Human error at the root of the mission failure

Take off of a Vega rocket, in September 2020 (illustrative image). – Stephane CORVAJA / EUROPEAN SPACE AGENCY / AFP

The young European rocket Vega suffered the second failure in its history on Tuesday
by losing the two satellites it was carrying just after take-off, due to a problem during the manufacture of the launcher, assembled in Italy.

Eight minutes after a successful takeoff from the Kourou, in French Guiana, Monday at 22:52 local time (Tuesday at 2:52 Paris time), the trajectory of the launcher deteriorated, and the mission failed, without being able to place its payload in orbit. This is the second time in two years that Vega, light pitcher presented as the “little sister”
Ariadne, suffered a serious setback, after a failure in the summer of 2019 which had led to its destruction, as a precaution.

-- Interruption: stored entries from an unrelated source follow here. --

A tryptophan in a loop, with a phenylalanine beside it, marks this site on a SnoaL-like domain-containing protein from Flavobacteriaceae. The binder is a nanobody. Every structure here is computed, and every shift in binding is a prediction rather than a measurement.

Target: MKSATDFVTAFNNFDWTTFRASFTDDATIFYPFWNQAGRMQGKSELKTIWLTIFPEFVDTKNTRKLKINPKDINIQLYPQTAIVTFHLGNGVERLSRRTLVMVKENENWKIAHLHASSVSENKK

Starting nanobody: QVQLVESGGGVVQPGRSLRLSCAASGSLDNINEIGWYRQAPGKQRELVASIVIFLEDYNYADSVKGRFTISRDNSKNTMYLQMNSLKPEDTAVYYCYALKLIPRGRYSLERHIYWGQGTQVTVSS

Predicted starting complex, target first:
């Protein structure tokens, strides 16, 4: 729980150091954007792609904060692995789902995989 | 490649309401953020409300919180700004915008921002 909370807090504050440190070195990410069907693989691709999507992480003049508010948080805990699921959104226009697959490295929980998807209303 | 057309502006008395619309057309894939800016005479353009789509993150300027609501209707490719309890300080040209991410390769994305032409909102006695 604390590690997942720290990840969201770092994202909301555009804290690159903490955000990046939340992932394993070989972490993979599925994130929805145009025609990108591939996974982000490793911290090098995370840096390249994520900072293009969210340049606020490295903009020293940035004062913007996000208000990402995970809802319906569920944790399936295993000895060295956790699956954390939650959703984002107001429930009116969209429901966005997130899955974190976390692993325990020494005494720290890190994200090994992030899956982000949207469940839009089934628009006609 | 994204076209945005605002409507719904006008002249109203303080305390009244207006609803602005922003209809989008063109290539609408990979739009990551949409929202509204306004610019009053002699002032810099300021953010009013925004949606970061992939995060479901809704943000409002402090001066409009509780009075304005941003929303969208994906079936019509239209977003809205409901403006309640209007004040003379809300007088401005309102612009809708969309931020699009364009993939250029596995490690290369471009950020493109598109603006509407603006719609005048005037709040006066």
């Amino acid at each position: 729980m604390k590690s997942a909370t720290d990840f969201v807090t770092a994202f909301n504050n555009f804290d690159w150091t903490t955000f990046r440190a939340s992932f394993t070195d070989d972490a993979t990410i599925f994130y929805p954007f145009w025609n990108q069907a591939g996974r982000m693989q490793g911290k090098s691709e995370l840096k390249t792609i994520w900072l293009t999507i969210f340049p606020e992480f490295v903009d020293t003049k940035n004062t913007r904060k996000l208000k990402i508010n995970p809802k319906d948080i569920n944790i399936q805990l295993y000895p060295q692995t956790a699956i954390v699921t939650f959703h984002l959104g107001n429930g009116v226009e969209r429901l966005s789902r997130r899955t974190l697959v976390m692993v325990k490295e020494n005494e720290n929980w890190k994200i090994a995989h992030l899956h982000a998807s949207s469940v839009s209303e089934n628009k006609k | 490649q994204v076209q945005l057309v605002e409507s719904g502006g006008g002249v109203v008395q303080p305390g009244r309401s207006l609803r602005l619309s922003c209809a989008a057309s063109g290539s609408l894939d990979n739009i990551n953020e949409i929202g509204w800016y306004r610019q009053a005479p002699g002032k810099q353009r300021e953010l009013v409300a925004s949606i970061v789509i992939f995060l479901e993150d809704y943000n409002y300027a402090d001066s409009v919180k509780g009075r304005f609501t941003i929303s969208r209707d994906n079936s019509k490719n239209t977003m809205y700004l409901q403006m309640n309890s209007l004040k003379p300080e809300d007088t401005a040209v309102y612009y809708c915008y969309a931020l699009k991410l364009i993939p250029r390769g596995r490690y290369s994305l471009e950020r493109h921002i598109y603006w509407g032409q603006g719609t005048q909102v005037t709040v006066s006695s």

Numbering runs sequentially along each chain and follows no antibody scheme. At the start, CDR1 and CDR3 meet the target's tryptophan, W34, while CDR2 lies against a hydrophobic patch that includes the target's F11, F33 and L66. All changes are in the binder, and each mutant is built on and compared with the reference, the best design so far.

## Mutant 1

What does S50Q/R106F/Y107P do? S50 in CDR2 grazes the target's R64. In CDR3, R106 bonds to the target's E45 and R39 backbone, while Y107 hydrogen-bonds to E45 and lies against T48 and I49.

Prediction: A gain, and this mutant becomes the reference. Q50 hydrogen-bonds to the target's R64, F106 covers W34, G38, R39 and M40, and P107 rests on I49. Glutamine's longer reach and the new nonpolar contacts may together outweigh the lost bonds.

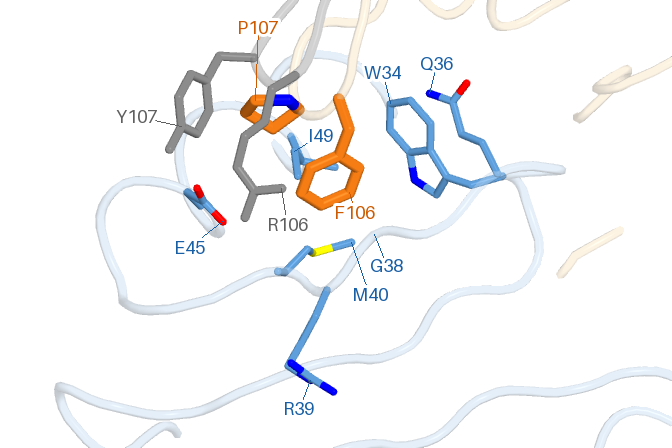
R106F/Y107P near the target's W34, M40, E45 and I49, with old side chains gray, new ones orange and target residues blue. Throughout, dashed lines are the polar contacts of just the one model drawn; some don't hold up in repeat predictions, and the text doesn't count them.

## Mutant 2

A “series” of human errors

Tuesday’s incident, however, has “nothing to do” with the first failure, because this time the error “does not come from the design, but from the production”, explained the CEO of Arianespace, Stéphane Israël, during a press conference from Kourou.

This is a “cable inversion” problem, which occurred during the manufacture of the launcher, the elements of which are integrated at the Avio site, near Rome in Italy. “It’s a quality problem, a series of human errors”, detailed Roland Lagier, technical director of Arianespace.

Arianespace and European Space Agency (ESA) will set up on Wednesday an independent commission of inquiry, responsible for “definitively validating the identified scenario and highlighting the reasons why this integration error was not detected and then corrected”.

Three lost satellites

“We will correct, and we will come back stronger,” assured the CEO of Arianespace, who apologized to the customers and builders of the lost satellites: a Spanish Earth observation satellite, SEOSAT-Ingenio, and a French storm physics exploration satellite, Taranis, on behalf of CNES, the French space agency. The program for the next three Arianespace launches by the end of the year, via Russian Soyuz rockets, remains unchanged, said Stéphane Israël.

The anomaly occurred on the fourth stage of the launcher – the upper stage, Avum – which carries the payload. “Everything went as planned during the first part of the flight, and it was when the fourth floor was ignited that we lost control,” said Roland Lagier. The launcher fell back into the sea, far from any inhabited area, the group said.

A still young rocket

This was the second mission of the year for Vega, who had “a difficult year 2020” (2 launches against 4 planned), Marino Fragnito, Vega’s director on the Arianespace executive committee, told AFP on Monday, referring to the Covid-19 epidemic and particularly unfavorable weather in Guyana that led to many postponements of the first flight.

It was to be the 17th launch in the history of this light rocket. Before its first failure in 2019, it had had fourteen consecutive successes since the start of its operation in 2012. “We are still in the youth of this launcher, unfortunately these failures happen,” underlined Stéphane Israël, recalling previous incidents. with Ariane.